Las ratas, pese a las apariencias, también tienen sentimientos. Lo ha puesto de manifiesto el psicólogo Inbal Ben-Ami Bartal y su equipo de investigadores de la Universidad de Chicago. Y es que, según sus estudios, estos roedores, tan maltratados por el imaginario colectivo, son capaces de desarrollar las reacciones más solidarias que se puedan imaginar […]
Las ratas, pese a las apariencias, también tienen sentimientos. Lo ha puesto de manifiesto el psicólogo Inbal Ben-Ami Bartal y su equipo de investigadores de la Universidad de Chicago. Y es que, según sus estudios, estos roedores, tan maltratados por el imaginario colectivo, son capaces de desarrollar las reacciones más solidarias que se puedan imaginar ante la insoportable visión del dolor ajeno.

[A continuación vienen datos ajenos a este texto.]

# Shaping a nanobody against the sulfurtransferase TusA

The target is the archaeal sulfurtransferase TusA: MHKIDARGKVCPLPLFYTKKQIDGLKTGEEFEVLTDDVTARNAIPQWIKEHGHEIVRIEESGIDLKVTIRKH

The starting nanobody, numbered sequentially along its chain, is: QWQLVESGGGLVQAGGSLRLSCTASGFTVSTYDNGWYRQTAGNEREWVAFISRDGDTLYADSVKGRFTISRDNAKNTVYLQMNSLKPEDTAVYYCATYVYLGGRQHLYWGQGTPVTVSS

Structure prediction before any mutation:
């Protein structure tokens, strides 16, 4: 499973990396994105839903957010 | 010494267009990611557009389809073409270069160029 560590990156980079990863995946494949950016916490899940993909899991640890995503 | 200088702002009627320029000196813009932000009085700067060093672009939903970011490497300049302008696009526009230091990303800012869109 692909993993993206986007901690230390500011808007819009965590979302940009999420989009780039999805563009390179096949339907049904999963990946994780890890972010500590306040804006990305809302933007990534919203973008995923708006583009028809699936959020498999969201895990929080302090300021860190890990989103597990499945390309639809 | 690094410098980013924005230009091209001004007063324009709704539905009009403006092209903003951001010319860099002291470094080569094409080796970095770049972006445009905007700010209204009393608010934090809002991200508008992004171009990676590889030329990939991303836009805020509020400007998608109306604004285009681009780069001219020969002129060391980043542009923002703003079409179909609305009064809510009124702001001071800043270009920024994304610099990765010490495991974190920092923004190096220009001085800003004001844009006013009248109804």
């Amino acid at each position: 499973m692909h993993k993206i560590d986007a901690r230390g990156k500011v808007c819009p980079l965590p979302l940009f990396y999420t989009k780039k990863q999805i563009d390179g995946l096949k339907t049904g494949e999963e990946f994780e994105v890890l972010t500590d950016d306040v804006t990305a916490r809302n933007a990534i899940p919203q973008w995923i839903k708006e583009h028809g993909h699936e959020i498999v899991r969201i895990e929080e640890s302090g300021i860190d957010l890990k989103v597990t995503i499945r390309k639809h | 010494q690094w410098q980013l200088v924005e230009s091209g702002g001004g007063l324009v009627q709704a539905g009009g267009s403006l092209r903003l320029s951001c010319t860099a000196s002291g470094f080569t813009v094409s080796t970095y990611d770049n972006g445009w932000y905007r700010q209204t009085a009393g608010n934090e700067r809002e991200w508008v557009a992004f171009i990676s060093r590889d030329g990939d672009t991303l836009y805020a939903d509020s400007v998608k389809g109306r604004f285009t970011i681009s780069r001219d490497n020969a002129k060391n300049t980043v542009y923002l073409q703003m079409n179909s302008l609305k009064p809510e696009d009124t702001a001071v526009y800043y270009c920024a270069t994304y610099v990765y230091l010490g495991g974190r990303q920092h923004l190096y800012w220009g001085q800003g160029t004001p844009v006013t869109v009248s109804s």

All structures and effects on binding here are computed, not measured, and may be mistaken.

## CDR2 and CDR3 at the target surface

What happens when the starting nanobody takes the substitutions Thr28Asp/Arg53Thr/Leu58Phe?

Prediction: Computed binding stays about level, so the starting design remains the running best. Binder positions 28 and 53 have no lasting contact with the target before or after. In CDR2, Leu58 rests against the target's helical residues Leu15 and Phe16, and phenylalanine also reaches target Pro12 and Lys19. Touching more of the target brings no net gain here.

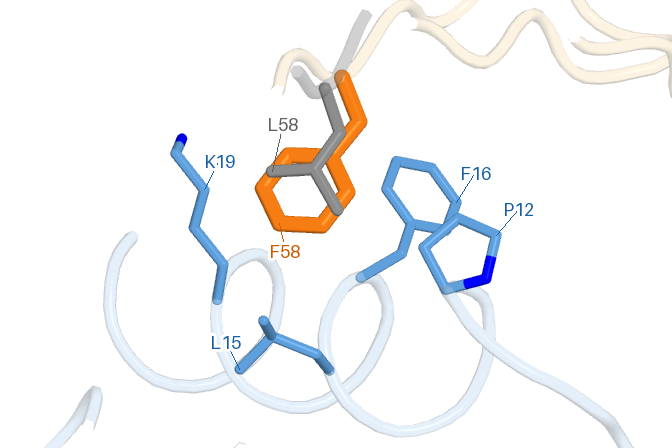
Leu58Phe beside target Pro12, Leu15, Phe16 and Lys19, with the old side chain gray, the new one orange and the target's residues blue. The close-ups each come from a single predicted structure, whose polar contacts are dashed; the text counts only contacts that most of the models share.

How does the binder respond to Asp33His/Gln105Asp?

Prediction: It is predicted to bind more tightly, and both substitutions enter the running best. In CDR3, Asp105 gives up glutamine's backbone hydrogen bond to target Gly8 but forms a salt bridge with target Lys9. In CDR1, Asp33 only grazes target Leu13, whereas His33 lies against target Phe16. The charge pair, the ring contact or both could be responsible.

Bartal, que recoge su trabajo en el último número de la revista Sciencie , pone de manifiesto como las ratas son incapaces de permanecer impasibles ante al sufrimiento de otro roedor en cautiverio. La empatía que desarrollan les empuja obsesivamente a buscar el modo de liberar al desdichado. Y lo hacen con una tenacidad que hasta les lleva a ignorar los reclamos de chocolate que los investigadores les aproximan para desviarlas de su empeño justiciero. Eso sí, esta desinteresada reacción solo brota ante la desdicha de quienes reconocen como miembros de su especie, mostrando una total indiferencia frente a los muñecos inanimados que los científicos enjaularon ante sus bigotes para escudriñar sus respuestas.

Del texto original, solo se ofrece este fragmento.